On December 12, 2012, lululemon athletica inc. (the “Company”) amended its existing Registration Rights Agreement with the parties named therein. The amended provisions provide, among other things, that the holders of a majority of the shares subject to the agreement have the right to request that the Company file a registration statement with the Securities and Exchange Commission with respect to the resale of such shares at any time that the Company is legally eligible to file a registration statement on Form S-3 (subject to certain customary limitations as to the number of shares being registered, and provided that at least 180 days elapses between filed registration statements). Such holders continue to have the right to request that the Company file up to two registration statements on Form S-1 at any time that the Company is not legally eligible to file a registration statement on Form S-3 . In addition, the amended provisions provide that the registration rights will terminate with respect to a holder on the date that all shares subject to agreement that are held by such holder can be immediately sold under Rule 144 of the Securities Act of 1933, as amended.

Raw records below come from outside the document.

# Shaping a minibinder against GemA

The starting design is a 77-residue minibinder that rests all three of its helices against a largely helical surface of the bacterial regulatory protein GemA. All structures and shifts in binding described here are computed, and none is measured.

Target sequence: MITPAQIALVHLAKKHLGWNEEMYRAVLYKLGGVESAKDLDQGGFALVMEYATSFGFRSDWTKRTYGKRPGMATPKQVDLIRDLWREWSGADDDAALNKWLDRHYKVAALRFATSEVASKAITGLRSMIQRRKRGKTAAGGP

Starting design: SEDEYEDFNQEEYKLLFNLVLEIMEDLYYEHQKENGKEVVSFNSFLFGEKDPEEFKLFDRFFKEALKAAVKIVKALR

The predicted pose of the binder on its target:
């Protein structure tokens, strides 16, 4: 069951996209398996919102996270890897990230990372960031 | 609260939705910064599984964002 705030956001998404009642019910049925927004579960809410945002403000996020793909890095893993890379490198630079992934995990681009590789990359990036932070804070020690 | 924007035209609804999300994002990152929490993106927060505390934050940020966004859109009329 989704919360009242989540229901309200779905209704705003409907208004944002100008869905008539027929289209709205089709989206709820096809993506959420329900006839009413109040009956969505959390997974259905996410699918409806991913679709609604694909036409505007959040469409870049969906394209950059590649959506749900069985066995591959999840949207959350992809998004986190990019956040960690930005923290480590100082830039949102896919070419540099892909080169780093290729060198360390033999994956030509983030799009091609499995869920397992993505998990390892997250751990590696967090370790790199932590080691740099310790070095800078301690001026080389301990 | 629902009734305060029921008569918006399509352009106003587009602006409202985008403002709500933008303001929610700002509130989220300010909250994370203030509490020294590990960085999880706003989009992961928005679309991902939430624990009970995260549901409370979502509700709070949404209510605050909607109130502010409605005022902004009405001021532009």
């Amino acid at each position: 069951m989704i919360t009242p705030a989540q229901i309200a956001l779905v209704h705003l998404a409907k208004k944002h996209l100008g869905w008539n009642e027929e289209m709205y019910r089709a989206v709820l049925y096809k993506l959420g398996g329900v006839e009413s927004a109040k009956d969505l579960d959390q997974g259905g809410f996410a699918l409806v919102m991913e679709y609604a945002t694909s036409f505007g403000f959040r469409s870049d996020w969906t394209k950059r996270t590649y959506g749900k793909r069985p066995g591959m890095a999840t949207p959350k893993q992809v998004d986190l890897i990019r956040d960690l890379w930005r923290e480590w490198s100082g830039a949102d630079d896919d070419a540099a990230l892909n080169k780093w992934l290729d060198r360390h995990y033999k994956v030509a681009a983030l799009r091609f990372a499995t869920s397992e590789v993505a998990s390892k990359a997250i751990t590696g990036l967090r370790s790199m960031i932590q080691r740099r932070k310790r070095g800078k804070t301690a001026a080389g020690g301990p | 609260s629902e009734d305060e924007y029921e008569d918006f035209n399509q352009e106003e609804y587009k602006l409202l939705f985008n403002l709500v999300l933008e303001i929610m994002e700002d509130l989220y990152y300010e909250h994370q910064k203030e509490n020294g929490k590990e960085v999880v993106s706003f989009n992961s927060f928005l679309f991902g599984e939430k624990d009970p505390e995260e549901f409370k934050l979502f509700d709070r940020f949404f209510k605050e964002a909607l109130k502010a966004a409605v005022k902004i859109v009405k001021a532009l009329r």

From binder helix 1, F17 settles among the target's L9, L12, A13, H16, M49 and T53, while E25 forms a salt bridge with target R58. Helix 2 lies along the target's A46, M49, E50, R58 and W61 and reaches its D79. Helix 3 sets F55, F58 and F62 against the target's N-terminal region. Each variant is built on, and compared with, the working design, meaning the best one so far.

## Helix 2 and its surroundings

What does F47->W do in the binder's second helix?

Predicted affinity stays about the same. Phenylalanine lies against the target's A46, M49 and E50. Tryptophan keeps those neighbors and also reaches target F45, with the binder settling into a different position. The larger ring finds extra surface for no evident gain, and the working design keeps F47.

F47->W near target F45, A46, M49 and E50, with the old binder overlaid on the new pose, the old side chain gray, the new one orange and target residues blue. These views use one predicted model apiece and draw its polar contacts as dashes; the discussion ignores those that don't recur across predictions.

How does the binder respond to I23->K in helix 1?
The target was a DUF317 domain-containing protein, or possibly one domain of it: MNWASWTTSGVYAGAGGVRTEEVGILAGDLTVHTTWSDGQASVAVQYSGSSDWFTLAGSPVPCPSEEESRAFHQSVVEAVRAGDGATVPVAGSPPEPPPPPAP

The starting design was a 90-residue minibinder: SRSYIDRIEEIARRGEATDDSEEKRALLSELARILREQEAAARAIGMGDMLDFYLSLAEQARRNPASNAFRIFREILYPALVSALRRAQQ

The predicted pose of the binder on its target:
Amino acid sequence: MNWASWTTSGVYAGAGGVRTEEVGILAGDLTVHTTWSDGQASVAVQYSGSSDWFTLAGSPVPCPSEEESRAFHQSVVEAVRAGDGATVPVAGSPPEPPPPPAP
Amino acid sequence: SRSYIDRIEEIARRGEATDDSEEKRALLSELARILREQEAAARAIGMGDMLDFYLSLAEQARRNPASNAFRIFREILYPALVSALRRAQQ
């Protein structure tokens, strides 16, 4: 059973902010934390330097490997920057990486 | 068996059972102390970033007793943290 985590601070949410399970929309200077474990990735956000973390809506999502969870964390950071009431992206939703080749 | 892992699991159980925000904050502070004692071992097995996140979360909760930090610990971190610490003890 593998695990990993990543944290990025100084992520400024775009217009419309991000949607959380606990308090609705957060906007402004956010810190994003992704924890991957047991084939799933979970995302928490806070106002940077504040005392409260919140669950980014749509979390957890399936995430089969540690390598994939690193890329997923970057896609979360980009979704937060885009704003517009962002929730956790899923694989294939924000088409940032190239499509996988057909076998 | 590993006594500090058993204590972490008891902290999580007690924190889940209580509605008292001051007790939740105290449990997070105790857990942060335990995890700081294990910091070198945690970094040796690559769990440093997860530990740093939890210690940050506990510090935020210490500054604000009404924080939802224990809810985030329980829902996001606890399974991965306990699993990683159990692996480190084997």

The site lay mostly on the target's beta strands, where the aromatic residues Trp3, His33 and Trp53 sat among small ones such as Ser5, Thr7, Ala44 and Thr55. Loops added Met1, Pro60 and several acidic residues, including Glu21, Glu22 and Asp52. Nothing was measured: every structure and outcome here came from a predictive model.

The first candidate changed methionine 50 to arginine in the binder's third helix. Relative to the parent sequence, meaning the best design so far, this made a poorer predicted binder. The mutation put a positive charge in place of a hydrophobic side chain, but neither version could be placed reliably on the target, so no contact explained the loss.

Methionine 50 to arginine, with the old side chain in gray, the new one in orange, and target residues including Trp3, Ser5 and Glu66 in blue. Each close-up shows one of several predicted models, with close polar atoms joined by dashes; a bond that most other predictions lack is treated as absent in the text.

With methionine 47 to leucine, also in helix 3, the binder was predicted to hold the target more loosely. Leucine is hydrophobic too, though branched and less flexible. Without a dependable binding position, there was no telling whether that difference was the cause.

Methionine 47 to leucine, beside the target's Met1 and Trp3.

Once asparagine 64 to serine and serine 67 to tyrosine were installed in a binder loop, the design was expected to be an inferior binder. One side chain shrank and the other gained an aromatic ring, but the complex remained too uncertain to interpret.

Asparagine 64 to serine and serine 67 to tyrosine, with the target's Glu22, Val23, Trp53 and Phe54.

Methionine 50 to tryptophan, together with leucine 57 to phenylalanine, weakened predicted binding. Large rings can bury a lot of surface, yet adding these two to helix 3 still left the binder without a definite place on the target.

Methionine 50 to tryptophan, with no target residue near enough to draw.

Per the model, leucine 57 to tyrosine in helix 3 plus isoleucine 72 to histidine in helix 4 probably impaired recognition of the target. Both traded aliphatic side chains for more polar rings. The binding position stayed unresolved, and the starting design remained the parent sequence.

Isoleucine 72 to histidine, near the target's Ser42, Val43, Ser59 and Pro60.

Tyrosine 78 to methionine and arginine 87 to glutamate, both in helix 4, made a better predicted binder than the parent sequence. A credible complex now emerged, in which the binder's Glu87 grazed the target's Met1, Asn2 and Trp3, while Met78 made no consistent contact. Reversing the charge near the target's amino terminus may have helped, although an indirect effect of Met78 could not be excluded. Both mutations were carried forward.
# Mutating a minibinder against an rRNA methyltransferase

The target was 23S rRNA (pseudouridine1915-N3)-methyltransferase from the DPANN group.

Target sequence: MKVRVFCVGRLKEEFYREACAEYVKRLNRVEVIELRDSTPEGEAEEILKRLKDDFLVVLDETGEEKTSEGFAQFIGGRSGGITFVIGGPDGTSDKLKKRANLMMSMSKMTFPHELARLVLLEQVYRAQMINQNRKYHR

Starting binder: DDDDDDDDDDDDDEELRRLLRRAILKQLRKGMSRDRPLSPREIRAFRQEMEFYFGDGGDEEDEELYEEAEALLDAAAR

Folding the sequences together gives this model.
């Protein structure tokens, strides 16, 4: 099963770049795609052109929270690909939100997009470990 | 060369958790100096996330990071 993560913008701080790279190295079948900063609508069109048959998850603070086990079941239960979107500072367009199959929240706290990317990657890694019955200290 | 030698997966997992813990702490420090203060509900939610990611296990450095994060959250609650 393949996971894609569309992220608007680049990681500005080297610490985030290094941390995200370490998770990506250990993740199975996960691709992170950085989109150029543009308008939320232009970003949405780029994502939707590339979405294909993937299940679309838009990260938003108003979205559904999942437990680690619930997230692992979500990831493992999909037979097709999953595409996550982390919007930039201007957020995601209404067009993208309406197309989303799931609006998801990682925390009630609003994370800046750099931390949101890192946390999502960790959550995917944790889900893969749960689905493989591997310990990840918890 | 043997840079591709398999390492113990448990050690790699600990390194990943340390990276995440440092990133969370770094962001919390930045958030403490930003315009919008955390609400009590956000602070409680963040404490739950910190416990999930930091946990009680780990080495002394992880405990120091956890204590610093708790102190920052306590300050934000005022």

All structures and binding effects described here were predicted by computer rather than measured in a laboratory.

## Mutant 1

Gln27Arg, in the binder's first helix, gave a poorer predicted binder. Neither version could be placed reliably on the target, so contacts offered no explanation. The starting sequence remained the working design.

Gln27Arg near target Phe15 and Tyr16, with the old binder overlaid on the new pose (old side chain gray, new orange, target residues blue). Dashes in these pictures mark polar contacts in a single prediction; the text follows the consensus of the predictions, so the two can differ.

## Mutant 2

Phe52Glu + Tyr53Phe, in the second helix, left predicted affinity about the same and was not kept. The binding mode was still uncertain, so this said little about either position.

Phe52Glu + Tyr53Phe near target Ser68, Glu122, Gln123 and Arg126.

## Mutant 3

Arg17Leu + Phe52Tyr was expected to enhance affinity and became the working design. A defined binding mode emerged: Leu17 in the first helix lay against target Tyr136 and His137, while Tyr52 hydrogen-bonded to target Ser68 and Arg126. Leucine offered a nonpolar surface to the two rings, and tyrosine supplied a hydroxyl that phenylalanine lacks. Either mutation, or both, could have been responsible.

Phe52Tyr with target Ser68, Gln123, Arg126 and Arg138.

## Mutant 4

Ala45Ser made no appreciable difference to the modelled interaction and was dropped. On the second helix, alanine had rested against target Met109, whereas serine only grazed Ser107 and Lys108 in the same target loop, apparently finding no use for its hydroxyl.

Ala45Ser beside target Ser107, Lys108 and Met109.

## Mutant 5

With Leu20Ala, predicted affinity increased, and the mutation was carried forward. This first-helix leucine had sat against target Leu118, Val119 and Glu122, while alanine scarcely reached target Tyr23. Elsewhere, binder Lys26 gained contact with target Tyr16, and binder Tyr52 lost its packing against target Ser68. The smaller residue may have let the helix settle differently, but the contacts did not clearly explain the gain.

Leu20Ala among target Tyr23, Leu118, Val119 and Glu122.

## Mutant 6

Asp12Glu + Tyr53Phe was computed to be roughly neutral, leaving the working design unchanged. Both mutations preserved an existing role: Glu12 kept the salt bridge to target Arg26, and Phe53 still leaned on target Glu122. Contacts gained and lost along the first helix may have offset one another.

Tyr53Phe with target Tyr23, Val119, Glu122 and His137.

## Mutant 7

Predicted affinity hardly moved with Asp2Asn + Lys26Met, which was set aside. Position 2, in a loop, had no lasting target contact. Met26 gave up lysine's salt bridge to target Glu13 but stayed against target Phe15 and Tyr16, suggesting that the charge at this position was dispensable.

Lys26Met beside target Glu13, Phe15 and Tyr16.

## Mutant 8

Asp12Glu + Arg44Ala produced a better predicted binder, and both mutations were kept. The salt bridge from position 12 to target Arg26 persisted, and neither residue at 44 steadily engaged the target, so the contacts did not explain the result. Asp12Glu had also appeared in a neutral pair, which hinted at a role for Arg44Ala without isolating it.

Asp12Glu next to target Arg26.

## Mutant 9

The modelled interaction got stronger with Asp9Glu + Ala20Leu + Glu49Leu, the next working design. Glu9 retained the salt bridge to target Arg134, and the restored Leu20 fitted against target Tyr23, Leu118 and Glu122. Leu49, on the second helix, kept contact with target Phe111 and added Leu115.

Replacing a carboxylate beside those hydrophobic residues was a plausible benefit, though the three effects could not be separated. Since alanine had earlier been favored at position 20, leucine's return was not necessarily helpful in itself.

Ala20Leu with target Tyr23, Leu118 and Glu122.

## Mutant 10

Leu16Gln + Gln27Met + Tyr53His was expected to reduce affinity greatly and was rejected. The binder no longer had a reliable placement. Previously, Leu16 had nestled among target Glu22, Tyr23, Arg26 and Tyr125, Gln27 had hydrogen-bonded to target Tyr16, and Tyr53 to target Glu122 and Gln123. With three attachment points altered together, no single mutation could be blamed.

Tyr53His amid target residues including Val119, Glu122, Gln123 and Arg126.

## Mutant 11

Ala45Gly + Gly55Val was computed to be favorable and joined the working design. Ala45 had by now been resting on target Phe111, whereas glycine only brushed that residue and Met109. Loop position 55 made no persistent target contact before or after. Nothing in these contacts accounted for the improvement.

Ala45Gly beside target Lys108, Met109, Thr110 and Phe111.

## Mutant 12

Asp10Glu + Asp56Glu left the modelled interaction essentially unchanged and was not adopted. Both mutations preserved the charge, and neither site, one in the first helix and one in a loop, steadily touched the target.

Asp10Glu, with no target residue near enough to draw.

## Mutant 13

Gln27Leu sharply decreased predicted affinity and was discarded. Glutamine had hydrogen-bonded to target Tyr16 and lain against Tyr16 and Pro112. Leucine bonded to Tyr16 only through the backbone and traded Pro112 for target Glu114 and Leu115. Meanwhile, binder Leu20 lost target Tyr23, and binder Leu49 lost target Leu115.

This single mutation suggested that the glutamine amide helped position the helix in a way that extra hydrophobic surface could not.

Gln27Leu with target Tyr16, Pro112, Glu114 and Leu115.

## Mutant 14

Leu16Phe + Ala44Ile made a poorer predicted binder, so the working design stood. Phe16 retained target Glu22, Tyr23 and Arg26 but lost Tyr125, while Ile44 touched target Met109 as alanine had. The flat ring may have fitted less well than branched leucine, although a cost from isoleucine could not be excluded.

The foregoing description of the amended agreement does not purport to be complete and is qualified in its entirety by reference to the full text of the amended agreement, which is filed as Exhibit 10.1 to this Current Report on Form 8-K and is incorporated herein by reference.

 

Item 9.01. Financial Statements and Exhibits.

 

Exhibit
No.

  

Description

10.1    Amended and Restated Registration Rights Agreement by and among lululemon athletica inc. and the holders listed on Schedule A thereto, dated December 12, 2012.


SIGNATURES

Pursuant to the requirements of the Securities Exchange Act of 1934, as amended, the registrant has duly caused this report to be signed on its behalf by the undersigned hereunto duly authorized.

 

    lululemon athletica inc.
Dated: December 18, 2012      

/s/ John E. Currie

     

John E. Currie

Chief Financial Officer


EXHIBIT INDEX

 

Exhibit
No.

  

Description

10.1    Amended and Restated Registration Rights Agreement by and among lululemon athletica inc. and the holders listed on Schedule A thereto, dated December 12, 2012.